As CIO of Vertical Aerospace, a UK company that aims to have its flying vehicles in operation by 2024, Madhu Bhabuta is part of a team that is working to make the aerospace industry more agile and more innovative.
Bhabuta spoke at Tech Monitor Live where she discussed innovations in eVTOLs (electric vertical takeoff and landing), why IT is integral to enabling its flight test programme, and why “building back greener” will be an important thread of the post-pandemic recovery.
[View Tech Monitor Live sessions on-demand]
Founded in 2016 by Stephen Fitzpatrick, the founder and CEO of OVO Energy, Vertical Aerospace will begin testing its all-electric VA-X4 pre-certification aircraft this year, Bhabuta explained. It aims to achieve certification by 2024, with commercial flights starting soon after.
Putting eVTOLs into the air will require a fundamental transformation of the aerospace industry. “Today, a plane will go from an airport to another airport,” she said. “When we are thinking of Vertical Aerospace aircraft which are vertically taking off and vertically landing, doing short-haul flights and there are many more of these flights – that requires a complete rethink and remodelling of the entire way we manage our airspace.”
That scale of transformation will require a new agile approach to working that the industry is not currently used to, the former Ministry of Defence CTO added. “Building an agile aerospace industry involves a holistic ecosystem, bringing in new entrants and breaking up those old supply chains – and creating a new way of working in the way aerospace itself works,” she said.
Build back better, build back greener
Radical transformation such as this will have an extra impetus in the wake of the pandemic, Bhabuta believes, as nations and industries aim to “build back better, and build back greener”. “There will be a real focus on traditional ‘dirty’ industries, like aerospace – which has not been a particularly clean industry – and there is a lot of investment and geopolitical power invested in the green revolution,” she said.

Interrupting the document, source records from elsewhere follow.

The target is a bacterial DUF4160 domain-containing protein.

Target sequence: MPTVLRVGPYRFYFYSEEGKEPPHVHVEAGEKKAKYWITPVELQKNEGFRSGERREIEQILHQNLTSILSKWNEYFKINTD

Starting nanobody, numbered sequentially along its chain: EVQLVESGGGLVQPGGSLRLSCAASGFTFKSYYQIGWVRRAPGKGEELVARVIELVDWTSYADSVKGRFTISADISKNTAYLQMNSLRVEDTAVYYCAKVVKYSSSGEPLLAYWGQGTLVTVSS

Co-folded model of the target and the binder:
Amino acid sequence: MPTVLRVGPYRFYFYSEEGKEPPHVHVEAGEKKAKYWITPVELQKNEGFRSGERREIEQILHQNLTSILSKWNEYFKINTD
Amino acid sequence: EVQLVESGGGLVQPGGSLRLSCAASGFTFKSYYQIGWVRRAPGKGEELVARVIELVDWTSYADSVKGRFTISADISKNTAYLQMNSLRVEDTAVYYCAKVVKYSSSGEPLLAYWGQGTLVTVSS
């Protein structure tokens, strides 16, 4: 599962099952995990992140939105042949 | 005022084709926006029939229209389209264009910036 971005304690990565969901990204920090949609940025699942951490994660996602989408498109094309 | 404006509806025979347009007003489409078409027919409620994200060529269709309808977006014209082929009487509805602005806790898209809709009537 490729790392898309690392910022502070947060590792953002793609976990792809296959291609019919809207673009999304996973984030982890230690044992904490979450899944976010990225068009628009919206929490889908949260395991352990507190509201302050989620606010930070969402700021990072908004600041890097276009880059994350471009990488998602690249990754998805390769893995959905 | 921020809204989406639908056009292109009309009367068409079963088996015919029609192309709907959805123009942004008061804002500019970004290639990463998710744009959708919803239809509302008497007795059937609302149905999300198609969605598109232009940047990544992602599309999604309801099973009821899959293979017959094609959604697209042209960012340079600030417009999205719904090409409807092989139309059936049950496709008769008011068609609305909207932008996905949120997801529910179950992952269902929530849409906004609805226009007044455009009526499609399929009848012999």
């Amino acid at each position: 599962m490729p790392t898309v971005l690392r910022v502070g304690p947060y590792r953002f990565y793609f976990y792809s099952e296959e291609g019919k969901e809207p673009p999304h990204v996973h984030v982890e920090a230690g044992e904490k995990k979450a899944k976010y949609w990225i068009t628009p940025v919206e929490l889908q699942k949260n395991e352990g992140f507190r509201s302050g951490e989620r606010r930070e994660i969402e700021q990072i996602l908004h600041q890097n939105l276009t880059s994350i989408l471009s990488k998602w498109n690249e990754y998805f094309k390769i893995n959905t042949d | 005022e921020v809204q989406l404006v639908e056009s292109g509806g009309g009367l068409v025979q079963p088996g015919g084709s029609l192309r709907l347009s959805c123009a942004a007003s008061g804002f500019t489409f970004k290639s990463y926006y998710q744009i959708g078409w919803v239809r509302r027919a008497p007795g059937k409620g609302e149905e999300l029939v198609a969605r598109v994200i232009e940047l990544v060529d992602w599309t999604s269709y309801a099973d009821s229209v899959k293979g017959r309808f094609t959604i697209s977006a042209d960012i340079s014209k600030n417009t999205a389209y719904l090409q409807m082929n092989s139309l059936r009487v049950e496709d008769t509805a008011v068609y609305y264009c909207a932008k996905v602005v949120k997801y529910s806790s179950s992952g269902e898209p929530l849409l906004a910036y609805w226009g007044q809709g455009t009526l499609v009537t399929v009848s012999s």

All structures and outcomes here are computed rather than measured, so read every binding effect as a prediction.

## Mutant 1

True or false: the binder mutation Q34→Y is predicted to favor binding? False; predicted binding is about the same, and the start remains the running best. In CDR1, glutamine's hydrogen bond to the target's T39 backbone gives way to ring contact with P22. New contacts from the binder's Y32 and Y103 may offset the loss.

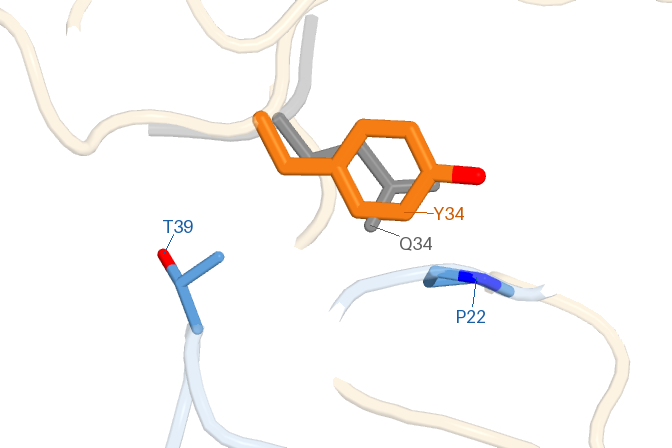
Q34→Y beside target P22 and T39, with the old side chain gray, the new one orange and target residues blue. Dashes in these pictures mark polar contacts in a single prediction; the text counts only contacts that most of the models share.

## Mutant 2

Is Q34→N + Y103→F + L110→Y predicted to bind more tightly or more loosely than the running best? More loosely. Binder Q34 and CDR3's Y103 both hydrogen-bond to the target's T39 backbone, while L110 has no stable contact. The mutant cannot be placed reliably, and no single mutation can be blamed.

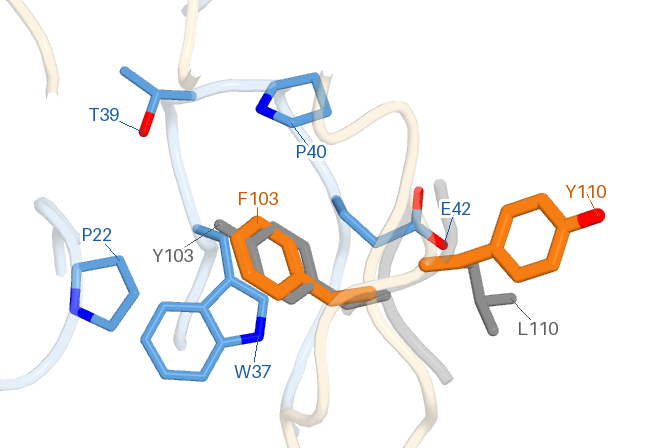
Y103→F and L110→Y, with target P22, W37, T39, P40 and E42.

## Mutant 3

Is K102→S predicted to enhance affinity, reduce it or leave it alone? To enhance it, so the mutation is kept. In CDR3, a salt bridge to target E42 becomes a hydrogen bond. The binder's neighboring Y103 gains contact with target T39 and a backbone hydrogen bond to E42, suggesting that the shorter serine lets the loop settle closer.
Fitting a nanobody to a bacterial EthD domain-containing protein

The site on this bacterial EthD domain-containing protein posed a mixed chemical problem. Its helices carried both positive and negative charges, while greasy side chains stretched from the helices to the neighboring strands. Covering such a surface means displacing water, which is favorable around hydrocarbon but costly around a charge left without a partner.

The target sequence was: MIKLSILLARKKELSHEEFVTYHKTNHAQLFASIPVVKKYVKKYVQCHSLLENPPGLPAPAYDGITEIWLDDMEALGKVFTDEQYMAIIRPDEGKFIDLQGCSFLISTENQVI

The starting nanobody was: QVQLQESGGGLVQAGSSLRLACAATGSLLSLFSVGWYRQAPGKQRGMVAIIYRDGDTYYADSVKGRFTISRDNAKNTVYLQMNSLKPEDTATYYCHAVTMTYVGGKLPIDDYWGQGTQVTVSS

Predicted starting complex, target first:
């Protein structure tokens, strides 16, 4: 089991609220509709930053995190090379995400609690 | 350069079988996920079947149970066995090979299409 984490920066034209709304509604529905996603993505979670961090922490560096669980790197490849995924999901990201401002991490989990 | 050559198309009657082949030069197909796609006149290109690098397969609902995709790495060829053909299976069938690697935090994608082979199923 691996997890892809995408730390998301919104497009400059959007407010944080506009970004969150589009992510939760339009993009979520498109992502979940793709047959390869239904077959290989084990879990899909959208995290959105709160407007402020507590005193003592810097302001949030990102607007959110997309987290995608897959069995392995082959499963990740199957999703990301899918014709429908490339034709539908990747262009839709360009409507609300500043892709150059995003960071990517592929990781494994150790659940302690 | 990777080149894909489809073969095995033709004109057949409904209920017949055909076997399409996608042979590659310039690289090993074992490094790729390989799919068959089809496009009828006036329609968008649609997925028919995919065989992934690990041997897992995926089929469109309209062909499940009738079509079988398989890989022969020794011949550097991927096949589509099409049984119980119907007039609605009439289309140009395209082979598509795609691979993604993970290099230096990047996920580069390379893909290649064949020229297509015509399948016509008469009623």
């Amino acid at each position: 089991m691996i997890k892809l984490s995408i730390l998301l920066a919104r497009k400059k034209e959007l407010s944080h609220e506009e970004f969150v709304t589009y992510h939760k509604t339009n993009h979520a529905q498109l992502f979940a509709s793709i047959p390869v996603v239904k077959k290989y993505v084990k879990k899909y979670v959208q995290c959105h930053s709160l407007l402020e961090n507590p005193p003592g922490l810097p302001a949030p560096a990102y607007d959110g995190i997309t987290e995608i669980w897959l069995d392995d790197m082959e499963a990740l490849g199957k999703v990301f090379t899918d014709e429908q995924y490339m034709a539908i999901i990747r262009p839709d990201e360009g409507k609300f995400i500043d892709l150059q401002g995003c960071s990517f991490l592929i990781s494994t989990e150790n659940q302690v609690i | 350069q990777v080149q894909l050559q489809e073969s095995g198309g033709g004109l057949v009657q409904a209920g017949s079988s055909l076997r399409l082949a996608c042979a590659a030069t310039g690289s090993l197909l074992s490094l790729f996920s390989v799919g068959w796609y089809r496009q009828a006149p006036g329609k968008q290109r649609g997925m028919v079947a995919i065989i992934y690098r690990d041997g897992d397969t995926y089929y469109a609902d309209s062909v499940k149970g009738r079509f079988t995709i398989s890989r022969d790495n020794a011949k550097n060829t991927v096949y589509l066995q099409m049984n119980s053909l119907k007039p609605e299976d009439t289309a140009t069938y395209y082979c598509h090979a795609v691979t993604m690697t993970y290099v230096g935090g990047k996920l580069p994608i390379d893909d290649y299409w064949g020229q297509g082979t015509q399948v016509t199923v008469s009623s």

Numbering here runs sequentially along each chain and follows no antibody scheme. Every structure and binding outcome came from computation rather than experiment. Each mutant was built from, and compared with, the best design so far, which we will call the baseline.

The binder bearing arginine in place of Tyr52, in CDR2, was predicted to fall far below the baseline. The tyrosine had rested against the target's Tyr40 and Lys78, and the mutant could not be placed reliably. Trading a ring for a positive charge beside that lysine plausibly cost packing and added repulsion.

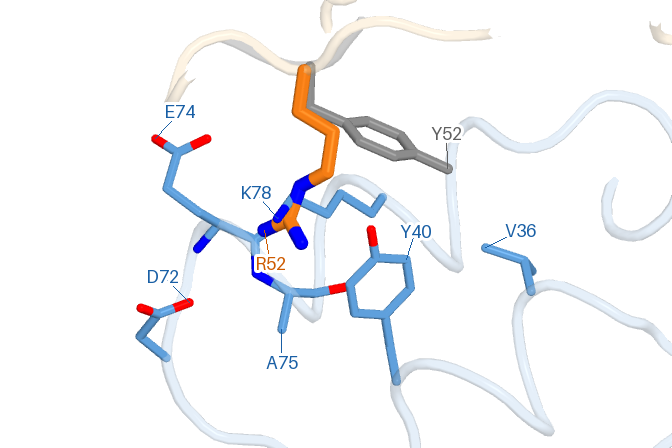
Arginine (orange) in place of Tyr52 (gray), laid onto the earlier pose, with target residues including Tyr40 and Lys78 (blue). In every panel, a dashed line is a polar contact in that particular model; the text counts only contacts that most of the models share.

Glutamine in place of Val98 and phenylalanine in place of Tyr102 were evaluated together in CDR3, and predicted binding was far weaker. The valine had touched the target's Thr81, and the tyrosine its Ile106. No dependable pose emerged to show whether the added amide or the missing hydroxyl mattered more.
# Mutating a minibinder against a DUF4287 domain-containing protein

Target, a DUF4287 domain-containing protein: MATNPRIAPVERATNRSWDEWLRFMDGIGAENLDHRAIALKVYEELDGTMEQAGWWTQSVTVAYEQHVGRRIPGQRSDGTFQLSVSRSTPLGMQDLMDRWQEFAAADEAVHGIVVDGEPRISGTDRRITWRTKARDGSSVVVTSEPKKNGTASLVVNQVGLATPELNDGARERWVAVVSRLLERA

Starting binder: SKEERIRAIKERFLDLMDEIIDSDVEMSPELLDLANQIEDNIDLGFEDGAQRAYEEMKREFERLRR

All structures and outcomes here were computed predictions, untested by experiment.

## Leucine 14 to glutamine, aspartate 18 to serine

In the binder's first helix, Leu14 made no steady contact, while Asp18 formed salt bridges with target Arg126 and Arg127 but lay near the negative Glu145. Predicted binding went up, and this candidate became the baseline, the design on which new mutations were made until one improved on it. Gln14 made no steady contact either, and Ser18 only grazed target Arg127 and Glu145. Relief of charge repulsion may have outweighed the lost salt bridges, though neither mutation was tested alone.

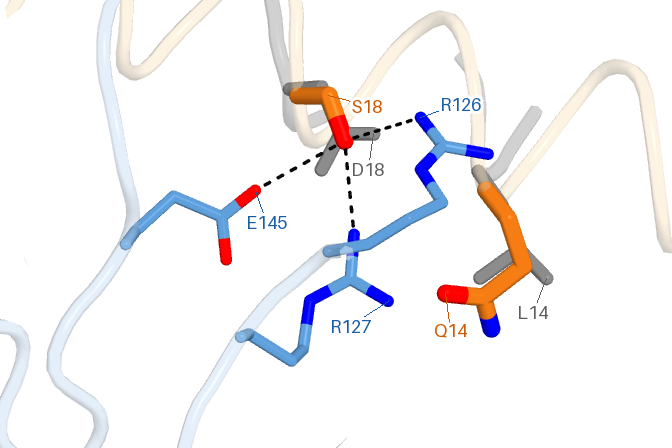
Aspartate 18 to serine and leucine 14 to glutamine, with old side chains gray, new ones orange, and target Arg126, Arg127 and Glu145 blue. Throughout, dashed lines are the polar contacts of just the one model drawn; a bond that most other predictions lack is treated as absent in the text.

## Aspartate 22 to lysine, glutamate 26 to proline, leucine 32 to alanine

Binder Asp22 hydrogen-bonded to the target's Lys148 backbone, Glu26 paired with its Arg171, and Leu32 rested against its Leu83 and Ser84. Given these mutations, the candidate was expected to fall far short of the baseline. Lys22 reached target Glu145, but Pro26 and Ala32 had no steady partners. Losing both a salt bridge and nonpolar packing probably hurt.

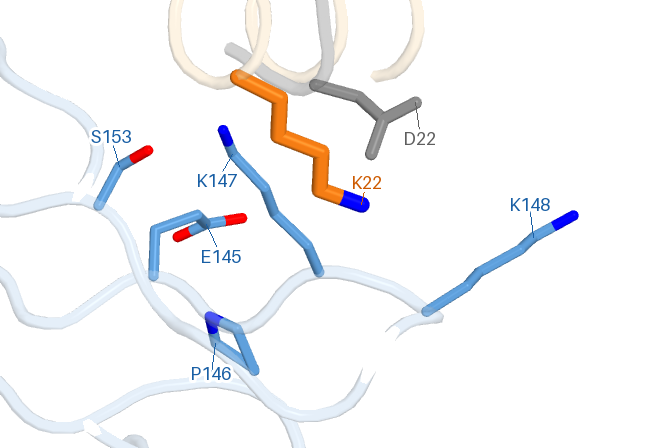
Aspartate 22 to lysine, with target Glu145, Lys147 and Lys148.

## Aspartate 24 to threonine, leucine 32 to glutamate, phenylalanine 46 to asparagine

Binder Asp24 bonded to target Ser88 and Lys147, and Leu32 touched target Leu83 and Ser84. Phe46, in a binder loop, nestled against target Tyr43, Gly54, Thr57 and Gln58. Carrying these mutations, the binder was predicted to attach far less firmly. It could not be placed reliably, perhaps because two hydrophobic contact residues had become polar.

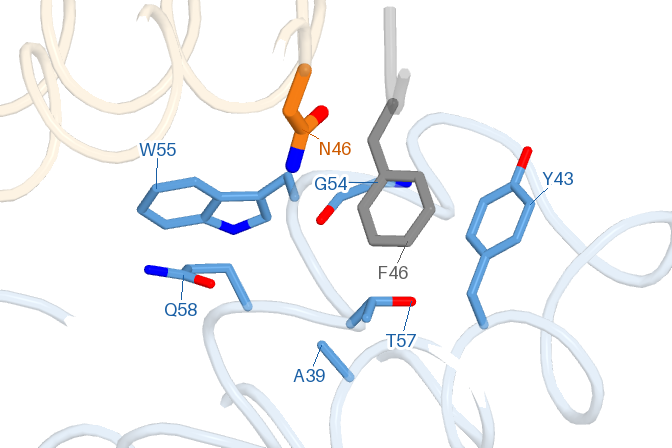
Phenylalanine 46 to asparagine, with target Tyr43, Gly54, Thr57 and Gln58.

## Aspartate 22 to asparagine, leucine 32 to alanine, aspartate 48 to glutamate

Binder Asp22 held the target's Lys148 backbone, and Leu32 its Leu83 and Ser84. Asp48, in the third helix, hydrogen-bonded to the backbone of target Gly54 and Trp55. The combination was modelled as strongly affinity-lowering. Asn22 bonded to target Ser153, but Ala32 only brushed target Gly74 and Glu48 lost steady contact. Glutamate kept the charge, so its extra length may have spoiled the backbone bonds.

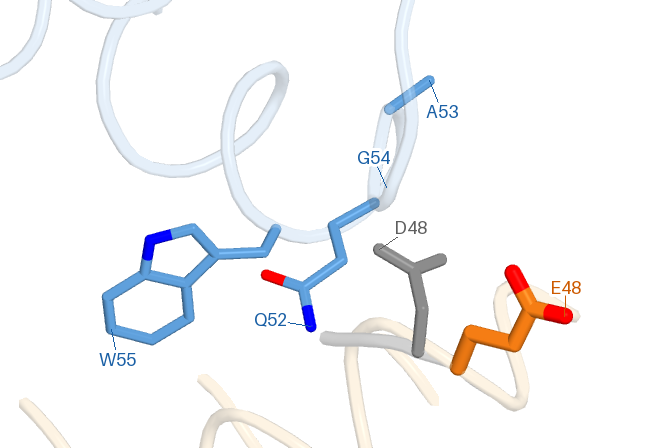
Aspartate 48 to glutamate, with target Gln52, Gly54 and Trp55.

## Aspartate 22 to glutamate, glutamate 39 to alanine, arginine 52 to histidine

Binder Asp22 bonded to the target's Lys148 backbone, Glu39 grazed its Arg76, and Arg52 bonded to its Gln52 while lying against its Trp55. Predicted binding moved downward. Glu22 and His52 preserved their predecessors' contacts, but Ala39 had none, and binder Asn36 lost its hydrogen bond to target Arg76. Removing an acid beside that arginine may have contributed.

Vertical Aerospace CIO on IT leadership
Bhabuta, previously an engineer in the telecommunications industry, said that tech leaders are also receiving more recognition following Covid-19, even if what they were doing – implementing technologies to automate tasks and improving business efficiency – had not fundamentally changed.
“As IT has become more and more pervasive, and people want to use more and more of it and see the value added, the CIOs who can harness that and have teams that can talk business language, and who can create tech that’s easy to use and delivers genuine value will have a bigger platform and a more interesting field to play in.”
Bhabuta was speaking alongside SGN Director of IT & Innovation Andrew Quail, Covéa Insurance Chief Technology and Information Officer Graeme Howard, and John Quinn, the executive director of technology, digital, data and delivery at the Medicines and Healthcare products Regulatory Agency at Tech Monitor Live: Technology and leadership in the post-pandemic recovery.